*Task prompt*: Only one stretch of the records below should be repeated. It starts with the line containing "A model of the" and goes on through the line containing "structure tokens, strides", exactly as written.

Dataset records:
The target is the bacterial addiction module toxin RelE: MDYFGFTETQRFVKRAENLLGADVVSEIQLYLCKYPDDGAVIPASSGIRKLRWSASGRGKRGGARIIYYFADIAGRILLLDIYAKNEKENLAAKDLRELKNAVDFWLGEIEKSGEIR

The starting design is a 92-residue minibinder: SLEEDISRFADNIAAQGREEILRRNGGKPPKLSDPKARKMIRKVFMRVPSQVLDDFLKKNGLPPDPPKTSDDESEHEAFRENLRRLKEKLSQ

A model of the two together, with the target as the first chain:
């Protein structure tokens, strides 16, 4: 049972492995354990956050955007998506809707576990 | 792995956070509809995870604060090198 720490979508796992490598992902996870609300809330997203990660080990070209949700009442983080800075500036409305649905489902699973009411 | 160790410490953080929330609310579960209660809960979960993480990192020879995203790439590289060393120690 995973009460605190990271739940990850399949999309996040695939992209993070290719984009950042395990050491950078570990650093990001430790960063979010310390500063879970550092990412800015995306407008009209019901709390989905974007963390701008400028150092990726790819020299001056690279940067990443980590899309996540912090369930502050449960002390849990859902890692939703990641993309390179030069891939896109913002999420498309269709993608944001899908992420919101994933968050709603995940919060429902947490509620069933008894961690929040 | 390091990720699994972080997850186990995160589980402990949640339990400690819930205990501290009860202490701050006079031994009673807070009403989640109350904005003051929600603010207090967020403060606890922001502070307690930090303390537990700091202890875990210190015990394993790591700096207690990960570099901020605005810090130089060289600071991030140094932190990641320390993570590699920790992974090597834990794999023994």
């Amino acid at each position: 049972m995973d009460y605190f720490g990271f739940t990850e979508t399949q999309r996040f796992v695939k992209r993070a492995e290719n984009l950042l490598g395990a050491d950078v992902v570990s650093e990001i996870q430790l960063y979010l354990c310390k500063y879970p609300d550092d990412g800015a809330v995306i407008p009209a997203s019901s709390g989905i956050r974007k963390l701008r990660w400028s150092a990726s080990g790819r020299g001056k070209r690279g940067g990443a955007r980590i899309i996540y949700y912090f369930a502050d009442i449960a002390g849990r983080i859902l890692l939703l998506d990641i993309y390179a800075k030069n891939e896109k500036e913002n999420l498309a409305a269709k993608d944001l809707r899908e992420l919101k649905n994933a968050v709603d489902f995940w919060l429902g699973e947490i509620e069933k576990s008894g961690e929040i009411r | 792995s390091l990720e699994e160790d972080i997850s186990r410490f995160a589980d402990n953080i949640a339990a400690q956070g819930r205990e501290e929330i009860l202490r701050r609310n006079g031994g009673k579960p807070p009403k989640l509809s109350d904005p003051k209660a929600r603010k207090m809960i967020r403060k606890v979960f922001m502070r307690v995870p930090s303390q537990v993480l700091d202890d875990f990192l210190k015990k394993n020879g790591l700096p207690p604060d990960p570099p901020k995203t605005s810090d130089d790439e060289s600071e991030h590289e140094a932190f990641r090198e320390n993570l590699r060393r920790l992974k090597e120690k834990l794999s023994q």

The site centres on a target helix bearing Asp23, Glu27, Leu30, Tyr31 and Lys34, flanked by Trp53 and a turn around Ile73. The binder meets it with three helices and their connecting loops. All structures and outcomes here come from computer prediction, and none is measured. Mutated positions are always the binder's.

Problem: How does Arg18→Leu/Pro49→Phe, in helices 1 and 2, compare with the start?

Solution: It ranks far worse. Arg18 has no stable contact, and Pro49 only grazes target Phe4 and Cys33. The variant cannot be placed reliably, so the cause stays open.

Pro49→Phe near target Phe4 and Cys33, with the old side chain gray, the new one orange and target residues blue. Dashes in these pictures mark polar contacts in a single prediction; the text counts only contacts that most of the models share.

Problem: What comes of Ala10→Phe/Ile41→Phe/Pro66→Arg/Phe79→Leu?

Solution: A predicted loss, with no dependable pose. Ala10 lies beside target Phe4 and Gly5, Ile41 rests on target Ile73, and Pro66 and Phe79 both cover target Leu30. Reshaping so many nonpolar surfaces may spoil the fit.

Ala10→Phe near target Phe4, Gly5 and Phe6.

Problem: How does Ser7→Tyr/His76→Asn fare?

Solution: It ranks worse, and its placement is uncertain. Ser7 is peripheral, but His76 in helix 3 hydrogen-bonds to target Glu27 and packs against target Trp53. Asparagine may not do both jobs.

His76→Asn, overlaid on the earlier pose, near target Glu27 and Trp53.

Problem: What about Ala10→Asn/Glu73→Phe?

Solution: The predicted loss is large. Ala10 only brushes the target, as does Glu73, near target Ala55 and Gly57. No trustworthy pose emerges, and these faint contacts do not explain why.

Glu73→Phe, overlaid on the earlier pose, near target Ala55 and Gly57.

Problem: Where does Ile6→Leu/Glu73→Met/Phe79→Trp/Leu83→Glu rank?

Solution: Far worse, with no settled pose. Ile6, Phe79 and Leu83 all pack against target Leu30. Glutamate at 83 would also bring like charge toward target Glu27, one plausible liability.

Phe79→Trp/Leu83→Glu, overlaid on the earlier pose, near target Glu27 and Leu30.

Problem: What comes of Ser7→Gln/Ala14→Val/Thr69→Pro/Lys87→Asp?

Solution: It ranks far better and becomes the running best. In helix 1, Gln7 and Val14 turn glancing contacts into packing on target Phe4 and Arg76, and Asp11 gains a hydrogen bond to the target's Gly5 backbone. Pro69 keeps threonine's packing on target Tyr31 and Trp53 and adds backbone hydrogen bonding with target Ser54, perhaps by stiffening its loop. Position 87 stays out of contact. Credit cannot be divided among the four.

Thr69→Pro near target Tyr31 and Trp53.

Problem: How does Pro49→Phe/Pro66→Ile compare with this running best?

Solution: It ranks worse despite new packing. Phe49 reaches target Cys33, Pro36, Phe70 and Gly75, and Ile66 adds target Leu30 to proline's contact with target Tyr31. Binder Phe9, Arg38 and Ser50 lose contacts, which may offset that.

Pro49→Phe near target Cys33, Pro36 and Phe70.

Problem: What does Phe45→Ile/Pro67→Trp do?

*Solution*:
A model of the two together, with the target as the first chain:
């Protein structure tokens, strides 16, 4: 049972492995354990956050955007998506809707576990 | 792995956070509809995870604060090198 720490979508796992490598992902996870609300809330997203990660080990070209949700009442983080800075500036409305649905489902699973009411 | 160790410490953080929330609310579960209660809960979960993480990192020879995203790439590289060393120690 995973009460605190990271739940990850399949999309996040695939992209993070290719984009950042395990050491950078570990650093990001430790960063979010310390500063879970550092990412800015995306407008009209019901709390989905974007963390701008400028150092990726790819020299001056690279940067990443980590899309996540912090369930502050449960002390849990859902890692939703990641993309390179030069891939896109913002999420498309269709993608944001899908992420919101994933968050709603995940919060429902947490509620069933008894961690929040 | 390091990720699994972080997850186990995160589980402990949640339990400690819930205990501290009860202490701050006079031994009673807070009403989640109350904005003051929600603010207090967020403060606890922001502070307690930090303390537990700091202890875990210190015990394993790591700096207690990960570099901020605005810090130089060289600071991030140094932190990641320390993570590699920790992974090597834990794999023994």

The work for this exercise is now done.